Task goal:
Would you count the lines in the material below that include the string "overlaid"? Only the number is needed.

• • • •

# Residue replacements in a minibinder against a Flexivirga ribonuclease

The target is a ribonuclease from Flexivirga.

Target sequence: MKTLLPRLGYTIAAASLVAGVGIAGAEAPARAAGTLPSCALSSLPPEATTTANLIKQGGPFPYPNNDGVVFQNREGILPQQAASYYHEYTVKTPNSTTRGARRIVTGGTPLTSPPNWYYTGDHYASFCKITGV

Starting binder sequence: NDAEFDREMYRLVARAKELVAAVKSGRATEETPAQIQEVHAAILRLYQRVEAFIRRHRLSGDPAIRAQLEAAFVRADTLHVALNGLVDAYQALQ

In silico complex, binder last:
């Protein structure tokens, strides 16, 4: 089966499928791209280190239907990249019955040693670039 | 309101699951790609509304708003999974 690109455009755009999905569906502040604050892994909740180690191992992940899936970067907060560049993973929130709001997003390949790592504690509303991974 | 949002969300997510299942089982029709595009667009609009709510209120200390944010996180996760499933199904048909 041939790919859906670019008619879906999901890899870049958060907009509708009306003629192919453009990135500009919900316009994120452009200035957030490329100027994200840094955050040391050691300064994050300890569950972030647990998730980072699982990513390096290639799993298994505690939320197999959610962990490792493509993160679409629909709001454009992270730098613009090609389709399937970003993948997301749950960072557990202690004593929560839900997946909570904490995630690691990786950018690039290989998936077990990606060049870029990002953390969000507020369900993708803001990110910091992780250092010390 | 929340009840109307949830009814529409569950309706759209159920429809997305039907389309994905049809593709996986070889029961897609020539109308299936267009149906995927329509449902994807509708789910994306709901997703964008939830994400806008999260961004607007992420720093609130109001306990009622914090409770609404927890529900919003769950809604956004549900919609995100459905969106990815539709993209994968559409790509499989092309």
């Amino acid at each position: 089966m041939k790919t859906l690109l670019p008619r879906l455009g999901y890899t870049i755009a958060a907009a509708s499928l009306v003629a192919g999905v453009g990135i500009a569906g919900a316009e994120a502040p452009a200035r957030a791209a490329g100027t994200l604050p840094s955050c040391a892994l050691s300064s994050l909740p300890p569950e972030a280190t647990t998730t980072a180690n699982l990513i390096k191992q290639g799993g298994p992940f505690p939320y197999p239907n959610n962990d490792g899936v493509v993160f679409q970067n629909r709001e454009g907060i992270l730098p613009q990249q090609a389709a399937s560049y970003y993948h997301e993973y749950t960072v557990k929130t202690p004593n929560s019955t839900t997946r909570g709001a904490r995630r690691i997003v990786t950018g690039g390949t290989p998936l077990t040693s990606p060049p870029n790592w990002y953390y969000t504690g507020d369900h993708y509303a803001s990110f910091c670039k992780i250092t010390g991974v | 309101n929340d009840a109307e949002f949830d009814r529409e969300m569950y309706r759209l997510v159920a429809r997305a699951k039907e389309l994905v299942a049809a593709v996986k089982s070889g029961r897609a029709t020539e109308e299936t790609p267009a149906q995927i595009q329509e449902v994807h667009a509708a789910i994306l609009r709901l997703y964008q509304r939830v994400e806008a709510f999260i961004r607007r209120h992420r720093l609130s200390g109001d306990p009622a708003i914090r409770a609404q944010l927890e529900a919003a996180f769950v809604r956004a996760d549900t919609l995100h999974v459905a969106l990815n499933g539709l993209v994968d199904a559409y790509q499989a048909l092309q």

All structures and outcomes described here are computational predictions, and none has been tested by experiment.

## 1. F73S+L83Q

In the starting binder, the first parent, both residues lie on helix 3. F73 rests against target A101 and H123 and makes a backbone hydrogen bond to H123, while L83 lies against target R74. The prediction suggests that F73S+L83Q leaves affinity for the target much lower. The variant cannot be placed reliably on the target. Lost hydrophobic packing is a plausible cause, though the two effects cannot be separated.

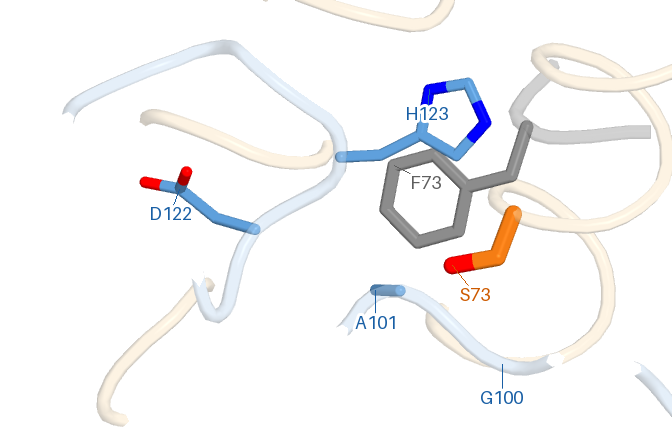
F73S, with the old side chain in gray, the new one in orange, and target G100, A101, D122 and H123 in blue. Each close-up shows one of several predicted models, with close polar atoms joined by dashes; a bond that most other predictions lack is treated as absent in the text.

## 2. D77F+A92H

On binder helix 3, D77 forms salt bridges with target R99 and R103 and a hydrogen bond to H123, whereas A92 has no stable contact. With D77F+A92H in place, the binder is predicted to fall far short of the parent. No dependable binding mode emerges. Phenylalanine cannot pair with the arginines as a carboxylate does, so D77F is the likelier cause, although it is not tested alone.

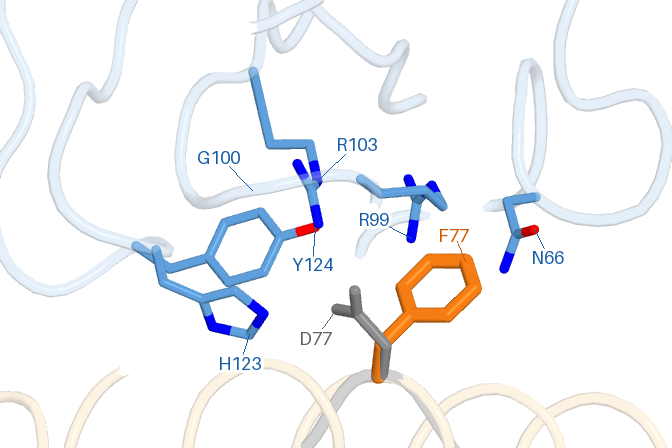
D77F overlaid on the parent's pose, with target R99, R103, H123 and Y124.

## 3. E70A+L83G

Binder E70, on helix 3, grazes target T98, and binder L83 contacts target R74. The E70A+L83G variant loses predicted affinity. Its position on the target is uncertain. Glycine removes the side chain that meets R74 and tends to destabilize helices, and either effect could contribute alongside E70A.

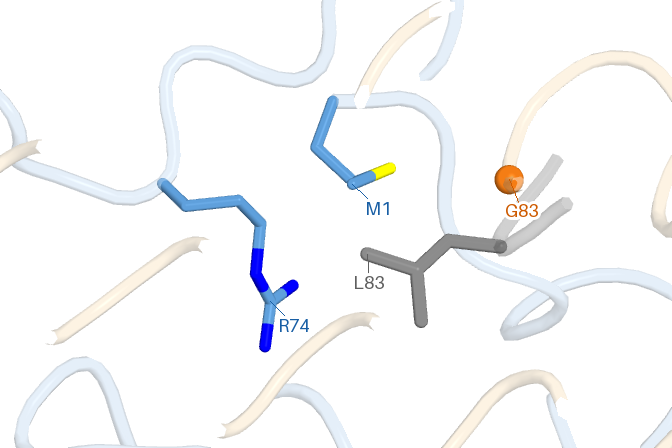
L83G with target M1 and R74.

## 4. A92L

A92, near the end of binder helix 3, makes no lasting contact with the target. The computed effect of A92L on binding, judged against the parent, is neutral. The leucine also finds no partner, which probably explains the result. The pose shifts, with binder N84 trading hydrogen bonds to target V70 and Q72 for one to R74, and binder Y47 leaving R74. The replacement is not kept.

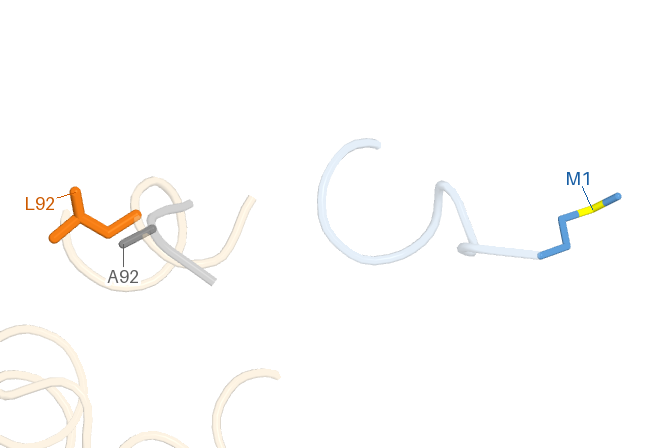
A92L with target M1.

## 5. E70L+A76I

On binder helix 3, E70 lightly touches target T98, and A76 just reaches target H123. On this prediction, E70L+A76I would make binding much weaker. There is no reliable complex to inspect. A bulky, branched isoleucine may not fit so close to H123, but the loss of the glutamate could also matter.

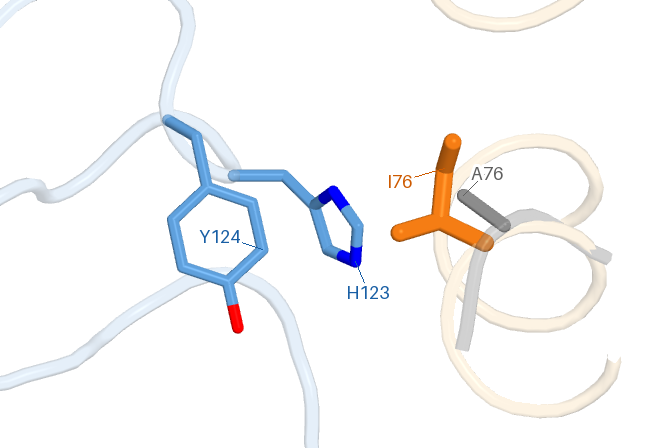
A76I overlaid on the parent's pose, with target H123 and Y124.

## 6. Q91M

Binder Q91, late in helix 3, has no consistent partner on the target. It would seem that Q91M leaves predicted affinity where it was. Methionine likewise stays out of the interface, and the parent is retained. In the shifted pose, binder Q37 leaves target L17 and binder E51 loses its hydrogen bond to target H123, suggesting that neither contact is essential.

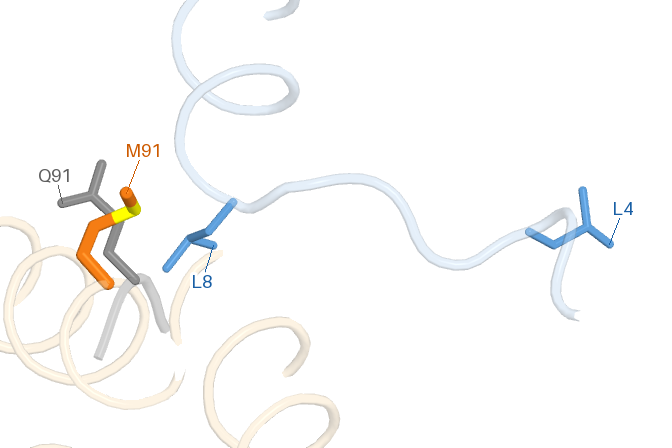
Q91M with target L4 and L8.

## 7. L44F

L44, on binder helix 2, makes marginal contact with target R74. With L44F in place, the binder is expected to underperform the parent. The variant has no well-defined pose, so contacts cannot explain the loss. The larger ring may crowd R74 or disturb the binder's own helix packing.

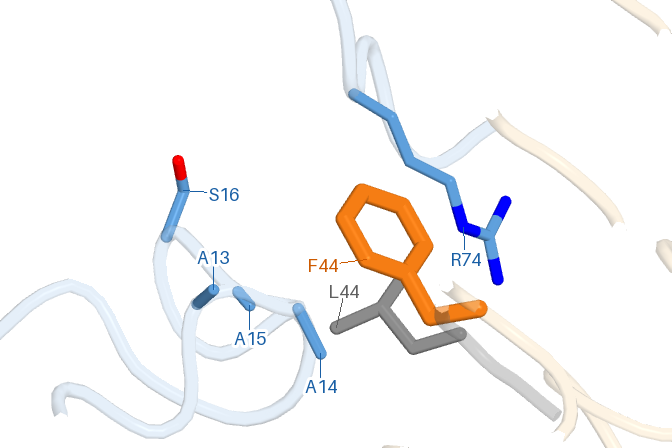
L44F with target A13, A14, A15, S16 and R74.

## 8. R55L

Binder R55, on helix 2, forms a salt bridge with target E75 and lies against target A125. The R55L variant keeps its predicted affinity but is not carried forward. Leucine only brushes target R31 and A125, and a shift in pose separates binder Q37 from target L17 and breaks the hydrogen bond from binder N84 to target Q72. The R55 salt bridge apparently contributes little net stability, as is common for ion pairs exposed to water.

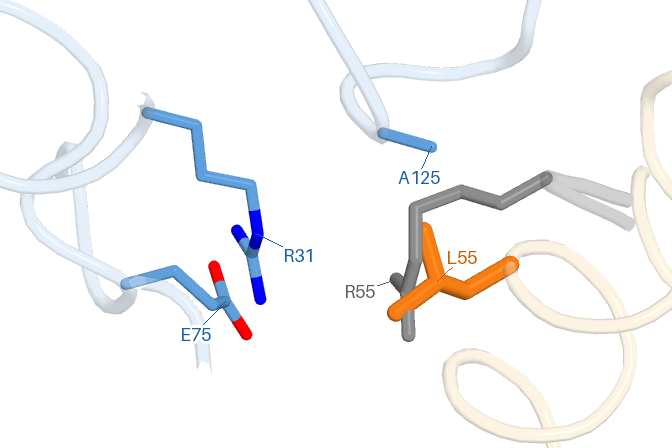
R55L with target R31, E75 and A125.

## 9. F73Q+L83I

• • • •

Output for this exercise:
2